The count of d-digit numbers with f first digits given is (10-f)*...*(10-(d-1)) = (10-f)!/(10-d)!. You can precomupte the factorials as well.
Pseudocode :
To precompute fac:
- fac = int[10];
- fac[0] = 1;
- for i in 1..10:
- fac[i] = fac[i-1] * i;
To precompute count_shorter:
- cs = int[10];
- cs[0] = 0;
- cs[1] = 1; // if zero is allowed
- for i in 1..10:
- cs[i+1] = cs[i] + 9 * fac[9] / fac[10-i]
- count_shorter = cs;
To determine the count of numbers smaller than d:
- sl = strlen(d)
- if sl > 10
- return count_shorter[11]
- else
- sum = 0
account for shorter numbers:
- sum += count_shorter[sl]
account for same-length numbers; len=count of digits shared with the limit:
- sum += 9* fac[9] / fac[10-sl];
- for every len in 1..{sl-1}:
count the unused digits less than d[len]; credits to #MvG for noting:
- first_opts = d[len]-1;
- for every i in 0..{len-1}:
- if d[i] < d[len]
- first_opts -= 1;
- sum += first_opts * fac[9-len] / fac[10-sl]
- return sum
Here is some code that does this. Comments in the code. The basic idea is that you iterate over the digits of the last counted number one at a time, and for every digit position you can count the numbers that have the same digits prior to that position but a smaller digit at that current position. The functions build upon one another, so the cntSmaller function at the very end is the one you'd actually call, and also the one with the most detailed comments. I've checked that this agrees with a brute-force implementation for all arguments up to 30000. I've done extensive comparisons against alternate implementations, so I'm fairly confident that this code is correct.

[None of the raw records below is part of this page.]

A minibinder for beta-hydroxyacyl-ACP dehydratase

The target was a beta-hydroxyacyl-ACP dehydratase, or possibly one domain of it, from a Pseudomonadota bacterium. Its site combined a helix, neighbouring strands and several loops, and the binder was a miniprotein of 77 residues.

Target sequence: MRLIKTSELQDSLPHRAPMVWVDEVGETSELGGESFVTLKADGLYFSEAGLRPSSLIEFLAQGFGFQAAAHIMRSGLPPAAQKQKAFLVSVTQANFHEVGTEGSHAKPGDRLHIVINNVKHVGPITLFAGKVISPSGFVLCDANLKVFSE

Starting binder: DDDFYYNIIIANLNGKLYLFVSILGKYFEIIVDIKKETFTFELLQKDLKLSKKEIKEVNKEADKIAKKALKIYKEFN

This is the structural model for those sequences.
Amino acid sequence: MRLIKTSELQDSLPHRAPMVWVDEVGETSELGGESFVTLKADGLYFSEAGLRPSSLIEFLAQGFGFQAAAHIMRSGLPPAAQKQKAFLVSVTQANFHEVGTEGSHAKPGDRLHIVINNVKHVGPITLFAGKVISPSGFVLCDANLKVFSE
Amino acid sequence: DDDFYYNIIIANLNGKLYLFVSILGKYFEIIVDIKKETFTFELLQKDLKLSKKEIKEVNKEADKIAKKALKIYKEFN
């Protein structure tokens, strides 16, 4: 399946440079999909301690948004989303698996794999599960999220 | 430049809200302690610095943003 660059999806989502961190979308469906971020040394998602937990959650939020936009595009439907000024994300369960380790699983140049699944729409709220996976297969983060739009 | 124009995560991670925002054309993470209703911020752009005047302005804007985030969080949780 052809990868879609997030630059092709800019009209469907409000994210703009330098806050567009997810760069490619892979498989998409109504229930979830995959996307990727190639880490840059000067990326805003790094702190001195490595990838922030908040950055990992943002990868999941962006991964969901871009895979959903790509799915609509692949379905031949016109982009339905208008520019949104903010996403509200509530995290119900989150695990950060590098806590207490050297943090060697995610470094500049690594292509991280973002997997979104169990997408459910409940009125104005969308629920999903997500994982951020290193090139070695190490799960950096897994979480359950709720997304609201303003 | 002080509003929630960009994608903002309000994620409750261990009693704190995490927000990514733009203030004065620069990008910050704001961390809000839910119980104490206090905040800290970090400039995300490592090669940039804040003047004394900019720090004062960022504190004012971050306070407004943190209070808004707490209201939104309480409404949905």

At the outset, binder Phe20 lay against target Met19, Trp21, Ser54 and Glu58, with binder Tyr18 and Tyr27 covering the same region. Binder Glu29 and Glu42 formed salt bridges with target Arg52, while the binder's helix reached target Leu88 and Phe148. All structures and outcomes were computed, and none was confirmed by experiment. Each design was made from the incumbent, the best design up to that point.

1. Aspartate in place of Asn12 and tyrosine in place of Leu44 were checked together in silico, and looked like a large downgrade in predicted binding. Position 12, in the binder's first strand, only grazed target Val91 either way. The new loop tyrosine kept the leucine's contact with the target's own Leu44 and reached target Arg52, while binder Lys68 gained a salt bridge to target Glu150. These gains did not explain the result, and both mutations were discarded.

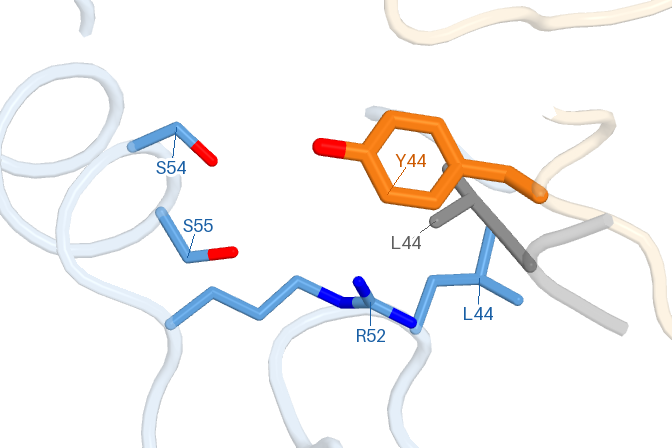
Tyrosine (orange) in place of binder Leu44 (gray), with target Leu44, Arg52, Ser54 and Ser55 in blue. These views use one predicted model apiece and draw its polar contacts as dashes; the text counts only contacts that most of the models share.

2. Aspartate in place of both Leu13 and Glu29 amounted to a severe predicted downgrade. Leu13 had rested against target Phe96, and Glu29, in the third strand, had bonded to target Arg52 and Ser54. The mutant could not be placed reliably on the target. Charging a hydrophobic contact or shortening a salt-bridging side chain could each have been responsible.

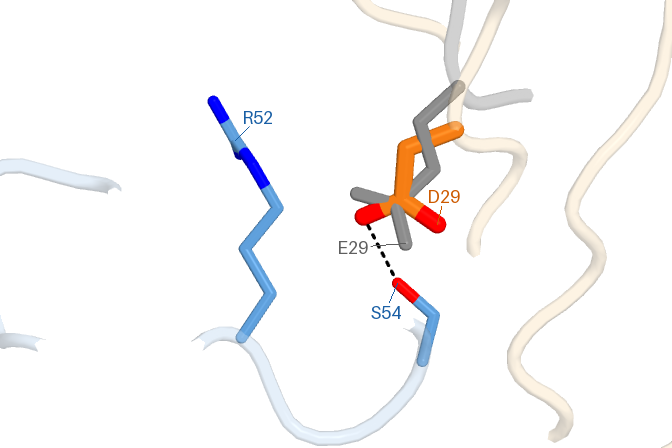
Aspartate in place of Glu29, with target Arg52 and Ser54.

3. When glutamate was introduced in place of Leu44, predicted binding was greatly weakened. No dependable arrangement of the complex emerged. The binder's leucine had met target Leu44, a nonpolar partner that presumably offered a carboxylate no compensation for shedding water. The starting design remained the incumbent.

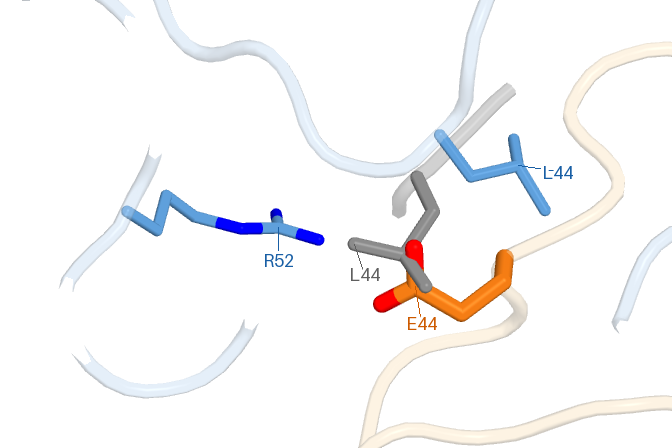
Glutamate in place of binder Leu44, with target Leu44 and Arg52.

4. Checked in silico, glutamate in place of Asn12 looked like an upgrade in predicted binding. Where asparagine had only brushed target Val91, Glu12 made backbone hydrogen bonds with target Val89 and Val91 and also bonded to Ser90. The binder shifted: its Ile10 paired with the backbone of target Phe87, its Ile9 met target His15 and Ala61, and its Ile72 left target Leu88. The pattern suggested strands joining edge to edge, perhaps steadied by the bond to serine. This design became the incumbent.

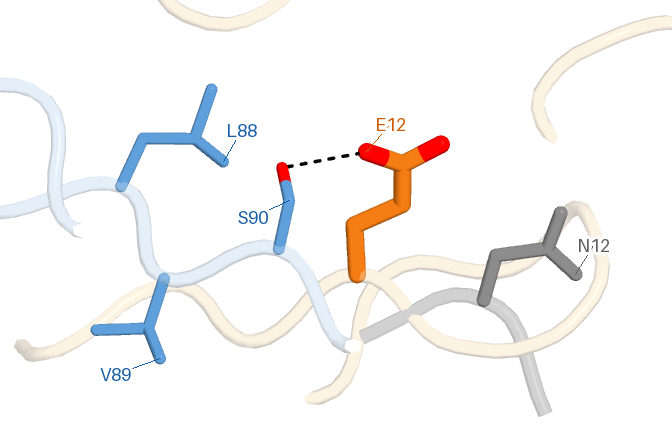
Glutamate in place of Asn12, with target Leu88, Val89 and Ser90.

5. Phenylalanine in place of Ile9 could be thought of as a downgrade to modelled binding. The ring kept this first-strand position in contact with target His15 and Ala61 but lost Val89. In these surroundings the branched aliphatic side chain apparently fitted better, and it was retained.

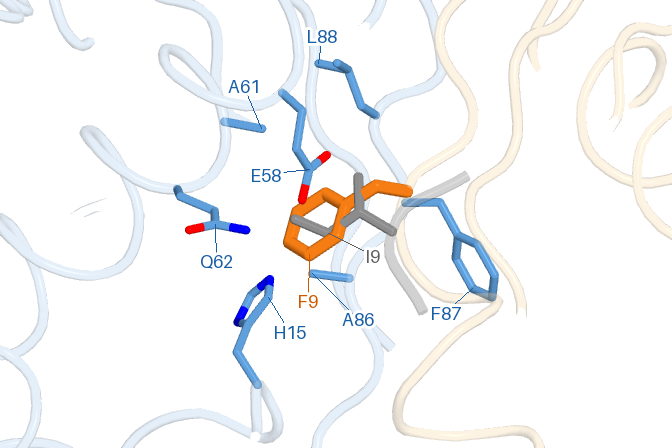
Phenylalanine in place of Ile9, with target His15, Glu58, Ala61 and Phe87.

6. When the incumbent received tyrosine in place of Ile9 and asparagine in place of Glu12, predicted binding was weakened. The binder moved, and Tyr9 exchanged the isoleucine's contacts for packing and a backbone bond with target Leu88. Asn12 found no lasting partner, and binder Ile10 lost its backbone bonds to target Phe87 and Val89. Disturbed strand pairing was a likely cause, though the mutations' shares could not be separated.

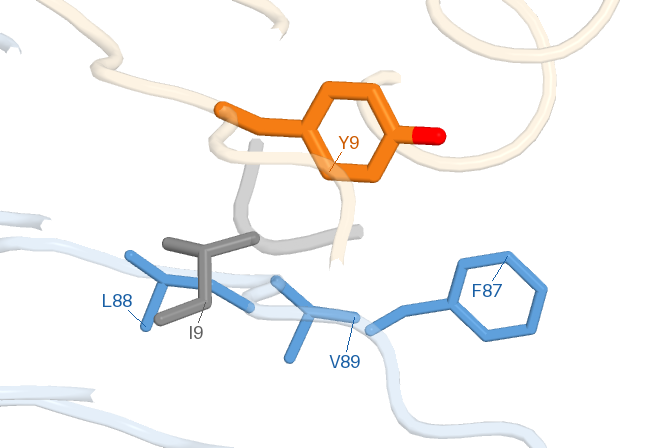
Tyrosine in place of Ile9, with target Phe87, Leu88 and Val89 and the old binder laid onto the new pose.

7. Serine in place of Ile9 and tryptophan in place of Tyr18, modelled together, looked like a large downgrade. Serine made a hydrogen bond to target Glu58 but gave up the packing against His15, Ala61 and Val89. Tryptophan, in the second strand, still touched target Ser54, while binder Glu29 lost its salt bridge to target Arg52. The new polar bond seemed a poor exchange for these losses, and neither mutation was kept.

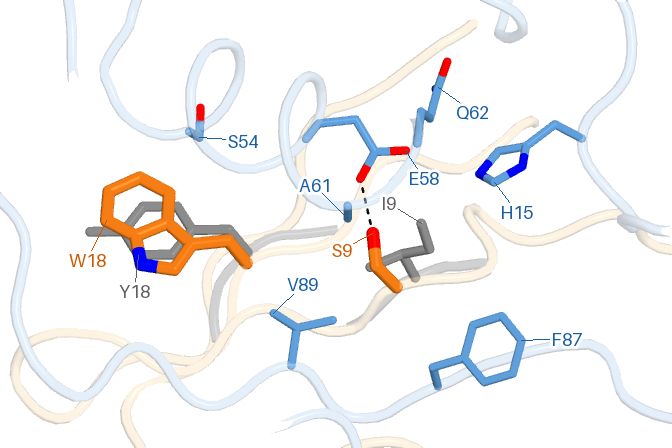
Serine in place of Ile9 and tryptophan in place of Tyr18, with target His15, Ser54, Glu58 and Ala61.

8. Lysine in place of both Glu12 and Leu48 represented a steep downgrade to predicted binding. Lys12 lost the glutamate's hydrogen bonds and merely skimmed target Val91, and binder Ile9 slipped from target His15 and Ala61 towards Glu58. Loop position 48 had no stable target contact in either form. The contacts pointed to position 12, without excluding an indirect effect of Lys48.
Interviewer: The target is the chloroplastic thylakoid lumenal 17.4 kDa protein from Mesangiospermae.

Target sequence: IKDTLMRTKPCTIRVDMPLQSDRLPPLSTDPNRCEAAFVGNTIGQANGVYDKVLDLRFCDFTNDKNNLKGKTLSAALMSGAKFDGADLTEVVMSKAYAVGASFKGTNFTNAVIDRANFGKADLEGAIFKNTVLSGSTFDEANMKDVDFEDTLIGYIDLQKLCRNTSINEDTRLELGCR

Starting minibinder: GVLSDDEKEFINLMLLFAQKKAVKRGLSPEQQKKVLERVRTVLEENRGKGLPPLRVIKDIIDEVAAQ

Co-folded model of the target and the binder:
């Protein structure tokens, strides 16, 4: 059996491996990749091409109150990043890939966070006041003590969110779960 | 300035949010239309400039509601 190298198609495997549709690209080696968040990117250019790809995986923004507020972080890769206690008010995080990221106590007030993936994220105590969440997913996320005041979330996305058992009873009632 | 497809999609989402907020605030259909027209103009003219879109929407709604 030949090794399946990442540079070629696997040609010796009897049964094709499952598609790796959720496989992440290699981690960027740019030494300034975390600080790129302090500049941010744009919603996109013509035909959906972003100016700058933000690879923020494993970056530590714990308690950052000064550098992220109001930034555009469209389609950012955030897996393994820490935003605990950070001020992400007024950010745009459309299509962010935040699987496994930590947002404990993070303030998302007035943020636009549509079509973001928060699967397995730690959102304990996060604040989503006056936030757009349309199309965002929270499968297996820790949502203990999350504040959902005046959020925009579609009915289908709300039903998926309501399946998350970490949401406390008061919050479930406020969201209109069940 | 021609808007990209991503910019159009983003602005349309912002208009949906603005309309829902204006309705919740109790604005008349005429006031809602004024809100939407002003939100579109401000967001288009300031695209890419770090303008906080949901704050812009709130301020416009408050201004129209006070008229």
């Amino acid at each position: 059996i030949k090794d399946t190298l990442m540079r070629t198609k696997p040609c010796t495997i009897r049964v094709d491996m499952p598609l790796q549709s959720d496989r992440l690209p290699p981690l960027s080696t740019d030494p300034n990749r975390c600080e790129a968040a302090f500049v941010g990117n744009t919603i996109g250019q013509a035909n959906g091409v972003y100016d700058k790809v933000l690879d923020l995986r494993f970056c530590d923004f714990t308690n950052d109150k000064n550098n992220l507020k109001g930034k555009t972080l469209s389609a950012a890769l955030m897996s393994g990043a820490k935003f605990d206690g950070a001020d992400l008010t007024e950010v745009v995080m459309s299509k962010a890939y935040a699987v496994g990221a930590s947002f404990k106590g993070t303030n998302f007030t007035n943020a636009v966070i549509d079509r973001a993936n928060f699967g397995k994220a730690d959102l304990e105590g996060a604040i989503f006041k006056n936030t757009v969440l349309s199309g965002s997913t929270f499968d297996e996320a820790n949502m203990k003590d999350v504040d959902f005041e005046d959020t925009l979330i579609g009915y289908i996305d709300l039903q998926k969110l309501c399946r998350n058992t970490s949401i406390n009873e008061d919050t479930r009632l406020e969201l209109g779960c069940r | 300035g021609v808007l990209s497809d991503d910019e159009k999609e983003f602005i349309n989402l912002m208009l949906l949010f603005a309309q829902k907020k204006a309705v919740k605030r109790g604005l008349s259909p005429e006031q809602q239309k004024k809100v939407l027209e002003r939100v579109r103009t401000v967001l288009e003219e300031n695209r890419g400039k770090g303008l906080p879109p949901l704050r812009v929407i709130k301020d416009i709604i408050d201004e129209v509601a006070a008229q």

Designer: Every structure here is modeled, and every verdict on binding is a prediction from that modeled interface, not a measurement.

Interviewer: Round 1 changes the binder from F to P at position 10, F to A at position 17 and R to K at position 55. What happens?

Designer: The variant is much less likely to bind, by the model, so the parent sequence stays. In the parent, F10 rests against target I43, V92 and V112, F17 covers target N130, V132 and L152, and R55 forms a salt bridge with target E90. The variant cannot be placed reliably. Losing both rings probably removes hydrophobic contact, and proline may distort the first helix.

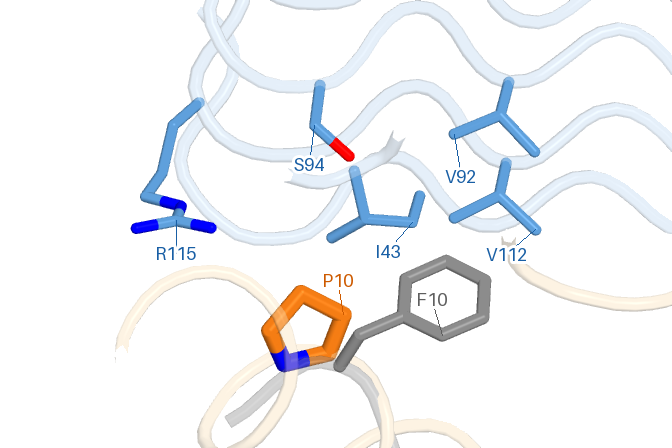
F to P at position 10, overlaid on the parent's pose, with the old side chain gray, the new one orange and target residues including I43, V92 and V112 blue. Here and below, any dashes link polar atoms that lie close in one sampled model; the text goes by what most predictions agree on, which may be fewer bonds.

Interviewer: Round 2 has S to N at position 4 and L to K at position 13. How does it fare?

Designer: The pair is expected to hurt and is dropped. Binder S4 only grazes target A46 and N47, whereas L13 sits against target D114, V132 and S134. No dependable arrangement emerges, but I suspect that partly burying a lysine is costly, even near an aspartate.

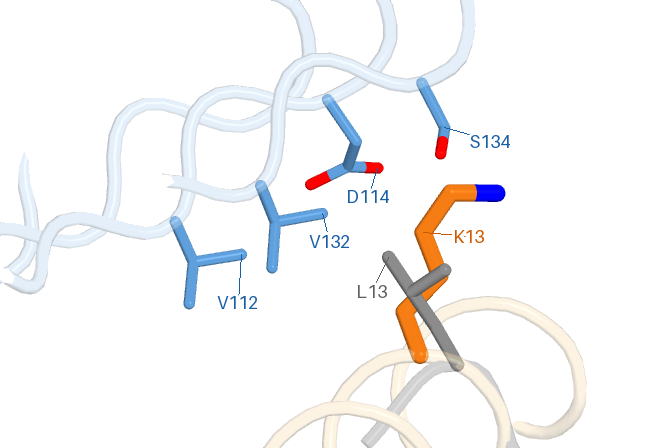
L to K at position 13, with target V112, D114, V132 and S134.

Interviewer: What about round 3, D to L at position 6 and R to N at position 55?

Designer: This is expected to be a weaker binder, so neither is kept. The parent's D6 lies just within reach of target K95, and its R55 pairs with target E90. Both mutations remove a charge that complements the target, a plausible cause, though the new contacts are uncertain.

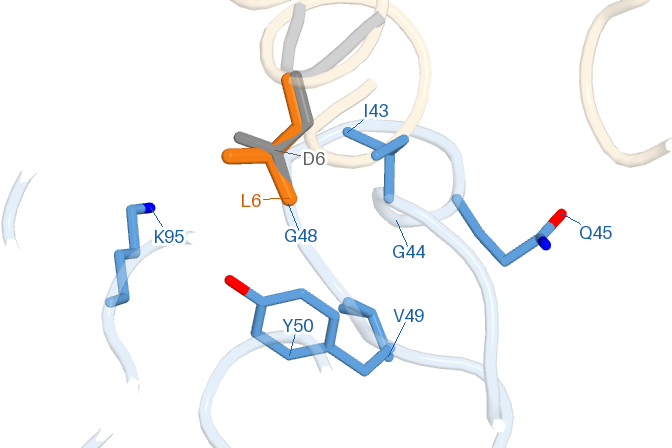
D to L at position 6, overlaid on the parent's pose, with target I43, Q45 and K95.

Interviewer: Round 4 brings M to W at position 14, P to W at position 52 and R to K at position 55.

from math import factorial
def take(n, r):
"""Count ways to choose r elements from a set of n without
duplicates, taking order into account"""
return factorial(n)/factorial(n - r)
def forLength(length, numDigits, numFirst):
"""Count ways to form numbers with length non-repeating digits
that take their digits from a set of numDigits possible digits,
with numFirst of these as possible choices for the first digit."""
return numFirst * take(numDigits - 1, length - 1)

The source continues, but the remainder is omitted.